On May 4th, 2007 we will have Prof. Jiawei Han (the author of your textbook!) visiting our department.

 

Who is Dr. Han?
Jiawei Han
Database and Information Systems Research Lab.
Department of Computer Science
University of Illinois at Urbana-Champaign
www.cs.uiuc.edu/~hanj
 

Professor Jiawei Han has been working on research into data mining, data warehousing, database systems, data streams, spatial databases, and biological databases, with over 300 journal and conference publications. He has chaired or served in the program committees of major conferences and workshops in data mining and database systems.
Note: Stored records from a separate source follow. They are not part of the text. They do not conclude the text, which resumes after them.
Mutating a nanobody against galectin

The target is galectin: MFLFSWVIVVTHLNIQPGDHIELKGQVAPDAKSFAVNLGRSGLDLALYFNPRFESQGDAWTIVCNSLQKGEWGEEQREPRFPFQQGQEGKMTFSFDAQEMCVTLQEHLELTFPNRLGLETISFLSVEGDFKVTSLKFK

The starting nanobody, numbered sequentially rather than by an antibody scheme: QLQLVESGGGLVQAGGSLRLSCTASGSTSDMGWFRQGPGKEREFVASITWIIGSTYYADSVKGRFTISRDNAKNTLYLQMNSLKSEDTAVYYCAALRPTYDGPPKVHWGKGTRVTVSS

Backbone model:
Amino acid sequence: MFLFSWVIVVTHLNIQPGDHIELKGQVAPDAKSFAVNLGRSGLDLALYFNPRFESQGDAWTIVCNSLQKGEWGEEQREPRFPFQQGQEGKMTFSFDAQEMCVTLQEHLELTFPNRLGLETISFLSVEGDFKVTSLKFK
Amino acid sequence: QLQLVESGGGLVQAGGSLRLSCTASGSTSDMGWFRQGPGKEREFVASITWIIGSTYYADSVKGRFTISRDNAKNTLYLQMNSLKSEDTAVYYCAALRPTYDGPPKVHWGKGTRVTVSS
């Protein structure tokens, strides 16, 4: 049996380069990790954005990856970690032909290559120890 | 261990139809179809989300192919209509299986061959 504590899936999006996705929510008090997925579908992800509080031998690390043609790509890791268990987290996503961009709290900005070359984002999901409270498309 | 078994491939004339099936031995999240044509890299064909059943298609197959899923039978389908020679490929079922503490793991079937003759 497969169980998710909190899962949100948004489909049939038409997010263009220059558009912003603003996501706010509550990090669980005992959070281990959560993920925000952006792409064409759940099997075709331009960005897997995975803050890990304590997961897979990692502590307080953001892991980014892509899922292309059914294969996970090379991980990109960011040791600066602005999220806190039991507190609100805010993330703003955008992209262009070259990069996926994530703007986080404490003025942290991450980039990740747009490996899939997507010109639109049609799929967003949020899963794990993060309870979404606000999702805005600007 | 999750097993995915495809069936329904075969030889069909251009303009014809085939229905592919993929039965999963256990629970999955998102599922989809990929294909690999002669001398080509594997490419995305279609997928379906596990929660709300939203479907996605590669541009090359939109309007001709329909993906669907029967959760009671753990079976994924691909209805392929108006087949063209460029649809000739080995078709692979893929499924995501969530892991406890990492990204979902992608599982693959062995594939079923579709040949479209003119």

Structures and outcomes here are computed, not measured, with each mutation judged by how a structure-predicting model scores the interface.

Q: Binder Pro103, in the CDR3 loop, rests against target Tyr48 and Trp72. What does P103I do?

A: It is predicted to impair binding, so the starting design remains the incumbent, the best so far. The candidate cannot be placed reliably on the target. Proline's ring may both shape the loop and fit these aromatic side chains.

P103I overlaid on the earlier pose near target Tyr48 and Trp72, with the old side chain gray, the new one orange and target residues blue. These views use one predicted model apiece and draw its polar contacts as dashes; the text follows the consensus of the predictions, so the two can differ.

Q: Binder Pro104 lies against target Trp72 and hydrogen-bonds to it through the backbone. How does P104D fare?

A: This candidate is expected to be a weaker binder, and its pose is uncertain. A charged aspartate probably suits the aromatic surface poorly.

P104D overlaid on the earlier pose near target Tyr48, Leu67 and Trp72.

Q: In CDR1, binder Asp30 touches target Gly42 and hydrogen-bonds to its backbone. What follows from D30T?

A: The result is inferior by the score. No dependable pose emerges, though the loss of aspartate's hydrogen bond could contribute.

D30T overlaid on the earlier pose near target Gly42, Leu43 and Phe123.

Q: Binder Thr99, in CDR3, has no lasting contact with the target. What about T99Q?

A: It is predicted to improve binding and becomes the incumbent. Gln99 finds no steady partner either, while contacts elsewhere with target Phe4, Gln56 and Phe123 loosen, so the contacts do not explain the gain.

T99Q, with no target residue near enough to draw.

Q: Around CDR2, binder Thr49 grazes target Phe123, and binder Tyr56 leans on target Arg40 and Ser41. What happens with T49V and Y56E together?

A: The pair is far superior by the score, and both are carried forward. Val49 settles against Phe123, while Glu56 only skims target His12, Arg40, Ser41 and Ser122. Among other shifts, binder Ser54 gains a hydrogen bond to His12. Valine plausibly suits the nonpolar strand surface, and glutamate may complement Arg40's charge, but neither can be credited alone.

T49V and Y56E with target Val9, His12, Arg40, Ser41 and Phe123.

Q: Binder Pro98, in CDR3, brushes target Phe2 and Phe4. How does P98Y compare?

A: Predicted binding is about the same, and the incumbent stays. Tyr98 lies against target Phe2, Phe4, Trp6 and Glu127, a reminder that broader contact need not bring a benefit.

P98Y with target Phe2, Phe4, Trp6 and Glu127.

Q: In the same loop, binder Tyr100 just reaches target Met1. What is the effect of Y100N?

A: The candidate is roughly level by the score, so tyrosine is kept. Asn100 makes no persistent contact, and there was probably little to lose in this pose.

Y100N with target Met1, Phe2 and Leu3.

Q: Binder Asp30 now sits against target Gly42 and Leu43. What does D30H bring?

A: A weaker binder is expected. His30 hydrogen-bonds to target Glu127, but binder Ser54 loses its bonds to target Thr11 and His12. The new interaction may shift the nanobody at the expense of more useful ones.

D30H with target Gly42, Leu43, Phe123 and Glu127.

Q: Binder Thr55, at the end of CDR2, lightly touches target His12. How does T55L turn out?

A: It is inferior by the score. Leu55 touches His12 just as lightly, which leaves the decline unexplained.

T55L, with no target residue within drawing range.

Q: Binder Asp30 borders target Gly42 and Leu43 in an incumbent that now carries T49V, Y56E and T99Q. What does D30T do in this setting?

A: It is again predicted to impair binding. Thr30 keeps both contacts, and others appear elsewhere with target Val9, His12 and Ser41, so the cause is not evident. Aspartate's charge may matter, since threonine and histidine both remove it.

Besides serving on the editorial boards for several journals, he is the founding Editor-In-Chief of ACM Transactions on Knowledge Discovery from Data. He is an ACM Fellow and has received ACM SIGKDD Innovations Award (2004) and IEEE CS Technical Achievement Award (2005). His book "Data Mining: Concepts and Techniques" has been adopted by many universities worldwide.

 

1stt opportunity: Prof. Han will meet with students during my regular CS 530 class hours (10:00 - 11:00 a.m., Room: EPS 350) to answer some of students' questions. All students are encouraged to take a great advantage of this unique opportunity. You will be given a chance to ask any types of questions to one of the most known specialists in the data mining area! Use it to your advantage! :)

 

2nd opportunity: Later, afternoon (3:10 - 4:00 p.m., Room: 101 Roberts Hall ) - Dr. Han will give a talk to the College of Engineering on:  Mining and Searching Graphs in Biological Databases
 

Here is the abstract of Dr. Han's talk:
Recent research on pattern discovery has progressed from mining frequent itemsets and sequences to mining structured patterns
including trees, lattices, and graphs. As a general data structure, graph can model complicated relations among data with wide
applications in bioinformatics. However, mining and searching large graphs in graph databases is challenging due to the presence of an
exponential number of frequent subgraphs.
In this talk, we present our recent progress on developing efficient and scalable methods for mining and searching of graphs in large
biological databases. We first introduce gSpan, an efficient method for mining all the frequent graph patterns in graph databases, by
extension of a depth-first frequent pattern growth method, developed in our previous research. Then we introduce CloseGraph, an
efficient method for mining closed frequent graph patterns. A graph g is closed in a database if there exists no proper supergraph of g
that has the same support as g. After that, we introduce a graph indexing method, gIndex and a graph approximate searching method,
grafil, both taking advantages of frequent graph mining to construct a compact but highly effective graph index and perform similarity
search with such indexing structures. These methods not only facilitate mining and querying graph patterns in massive biological
datasets but also claim broad applications in other fields, including DB/OS systems and software engineering.